> TASK STATEMENT
From the material below, pull each line containing the string "parent".

> RECORDS SUPPLIED

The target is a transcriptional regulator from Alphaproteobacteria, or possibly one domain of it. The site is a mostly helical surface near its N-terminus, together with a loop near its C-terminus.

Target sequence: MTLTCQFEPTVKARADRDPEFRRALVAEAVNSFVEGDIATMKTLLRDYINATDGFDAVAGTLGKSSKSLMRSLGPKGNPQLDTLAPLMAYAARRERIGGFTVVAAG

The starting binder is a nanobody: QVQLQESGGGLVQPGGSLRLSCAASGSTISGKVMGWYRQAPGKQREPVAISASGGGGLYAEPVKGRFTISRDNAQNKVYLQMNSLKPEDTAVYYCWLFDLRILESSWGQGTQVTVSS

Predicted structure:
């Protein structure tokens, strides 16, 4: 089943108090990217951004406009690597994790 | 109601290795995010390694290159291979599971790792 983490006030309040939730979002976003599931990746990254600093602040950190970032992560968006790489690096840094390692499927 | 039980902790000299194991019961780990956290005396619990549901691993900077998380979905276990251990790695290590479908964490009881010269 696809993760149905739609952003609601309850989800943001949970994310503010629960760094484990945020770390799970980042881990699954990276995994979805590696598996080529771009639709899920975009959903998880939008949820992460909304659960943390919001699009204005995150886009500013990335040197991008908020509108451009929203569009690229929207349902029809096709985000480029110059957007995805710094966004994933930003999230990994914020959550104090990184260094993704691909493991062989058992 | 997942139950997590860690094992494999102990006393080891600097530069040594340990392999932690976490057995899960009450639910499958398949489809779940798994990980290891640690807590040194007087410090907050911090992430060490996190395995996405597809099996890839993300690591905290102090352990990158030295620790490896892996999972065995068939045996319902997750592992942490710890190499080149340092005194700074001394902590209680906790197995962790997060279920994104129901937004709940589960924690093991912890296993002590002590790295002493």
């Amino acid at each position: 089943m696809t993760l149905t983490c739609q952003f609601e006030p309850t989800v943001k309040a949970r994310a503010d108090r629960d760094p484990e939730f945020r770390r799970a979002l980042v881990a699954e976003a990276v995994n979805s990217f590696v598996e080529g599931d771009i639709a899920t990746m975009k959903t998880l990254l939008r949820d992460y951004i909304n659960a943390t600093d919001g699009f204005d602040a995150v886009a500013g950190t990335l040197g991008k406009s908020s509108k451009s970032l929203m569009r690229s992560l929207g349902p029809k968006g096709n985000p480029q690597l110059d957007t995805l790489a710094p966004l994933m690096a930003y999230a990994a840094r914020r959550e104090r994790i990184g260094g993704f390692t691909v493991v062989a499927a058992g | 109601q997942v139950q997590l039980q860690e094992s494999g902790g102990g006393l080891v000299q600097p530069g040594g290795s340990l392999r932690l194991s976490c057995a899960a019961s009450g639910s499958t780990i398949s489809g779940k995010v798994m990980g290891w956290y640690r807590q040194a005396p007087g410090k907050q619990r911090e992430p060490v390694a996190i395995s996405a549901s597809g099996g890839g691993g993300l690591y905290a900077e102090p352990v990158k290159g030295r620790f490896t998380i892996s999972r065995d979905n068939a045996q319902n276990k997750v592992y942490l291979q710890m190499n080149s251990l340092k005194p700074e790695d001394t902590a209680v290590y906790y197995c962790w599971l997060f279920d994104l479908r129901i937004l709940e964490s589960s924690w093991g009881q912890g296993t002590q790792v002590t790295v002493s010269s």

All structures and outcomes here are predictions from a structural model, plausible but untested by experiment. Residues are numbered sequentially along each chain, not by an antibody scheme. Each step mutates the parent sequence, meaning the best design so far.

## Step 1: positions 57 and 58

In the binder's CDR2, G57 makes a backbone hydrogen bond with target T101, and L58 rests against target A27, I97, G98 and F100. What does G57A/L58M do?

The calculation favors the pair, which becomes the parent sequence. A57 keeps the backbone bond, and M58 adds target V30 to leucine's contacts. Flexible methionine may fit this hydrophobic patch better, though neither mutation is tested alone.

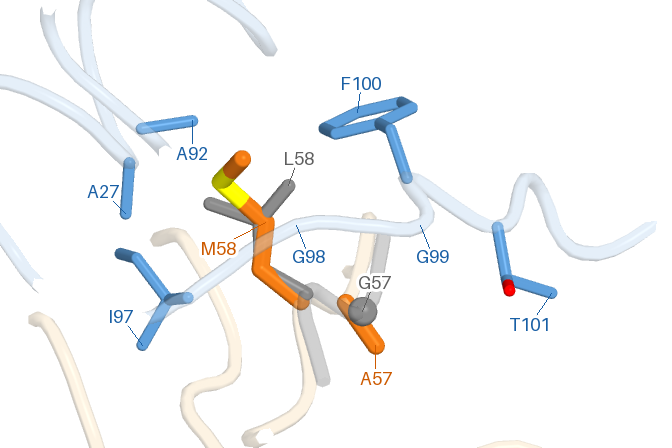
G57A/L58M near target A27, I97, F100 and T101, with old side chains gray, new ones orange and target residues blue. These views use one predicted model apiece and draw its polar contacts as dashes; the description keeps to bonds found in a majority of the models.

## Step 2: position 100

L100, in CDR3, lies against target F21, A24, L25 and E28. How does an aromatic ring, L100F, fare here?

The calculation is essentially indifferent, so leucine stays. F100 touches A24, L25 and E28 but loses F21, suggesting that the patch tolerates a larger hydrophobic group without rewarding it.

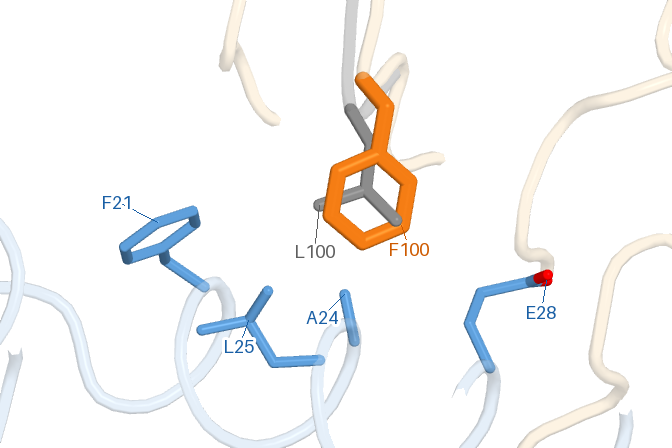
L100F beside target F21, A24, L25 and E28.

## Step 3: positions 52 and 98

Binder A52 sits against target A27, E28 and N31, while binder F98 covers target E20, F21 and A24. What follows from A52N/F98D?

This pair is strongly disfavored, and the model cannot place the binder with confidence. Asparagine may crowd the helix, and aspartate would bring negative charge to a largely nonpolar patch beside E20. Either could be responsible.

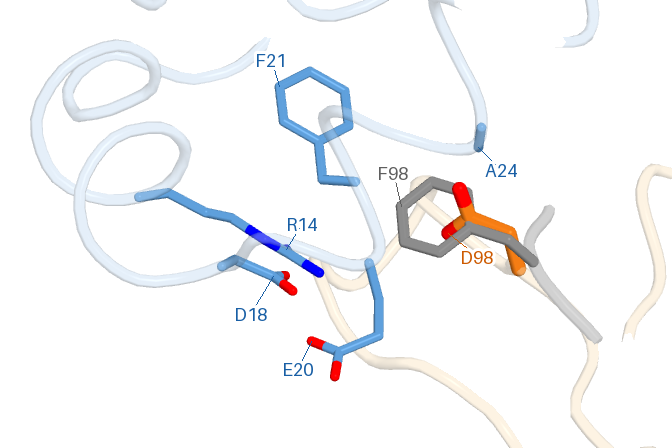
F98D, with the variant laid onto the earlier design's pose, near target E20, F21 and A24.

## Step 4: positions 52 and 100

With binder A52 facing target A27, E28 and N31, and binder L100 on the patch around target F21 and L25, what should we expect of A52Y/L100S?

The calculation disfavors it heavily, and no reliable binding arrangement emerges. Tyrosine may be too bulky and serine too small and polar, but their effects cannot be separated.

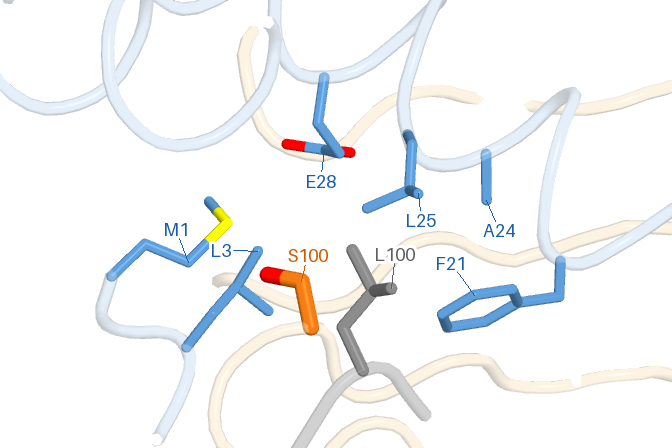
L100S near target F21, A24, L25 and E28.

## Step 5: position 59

> OUTPUT
All structures and outcomes here are predictions from a structural model, plausible but untested by experiment. Residues are numbered sequentially along each chain, not by an antibody scheme. Each step mutates the parent sequence, meaning the best design so far.
The calculation favors the pair, which becomes the parent sequence. A57 keeps the backbone bond, and M58 adds target V30 to leucine's contacts. Flexible methionine may fit this hydrophobic patch better, though neither mutation is tested alone.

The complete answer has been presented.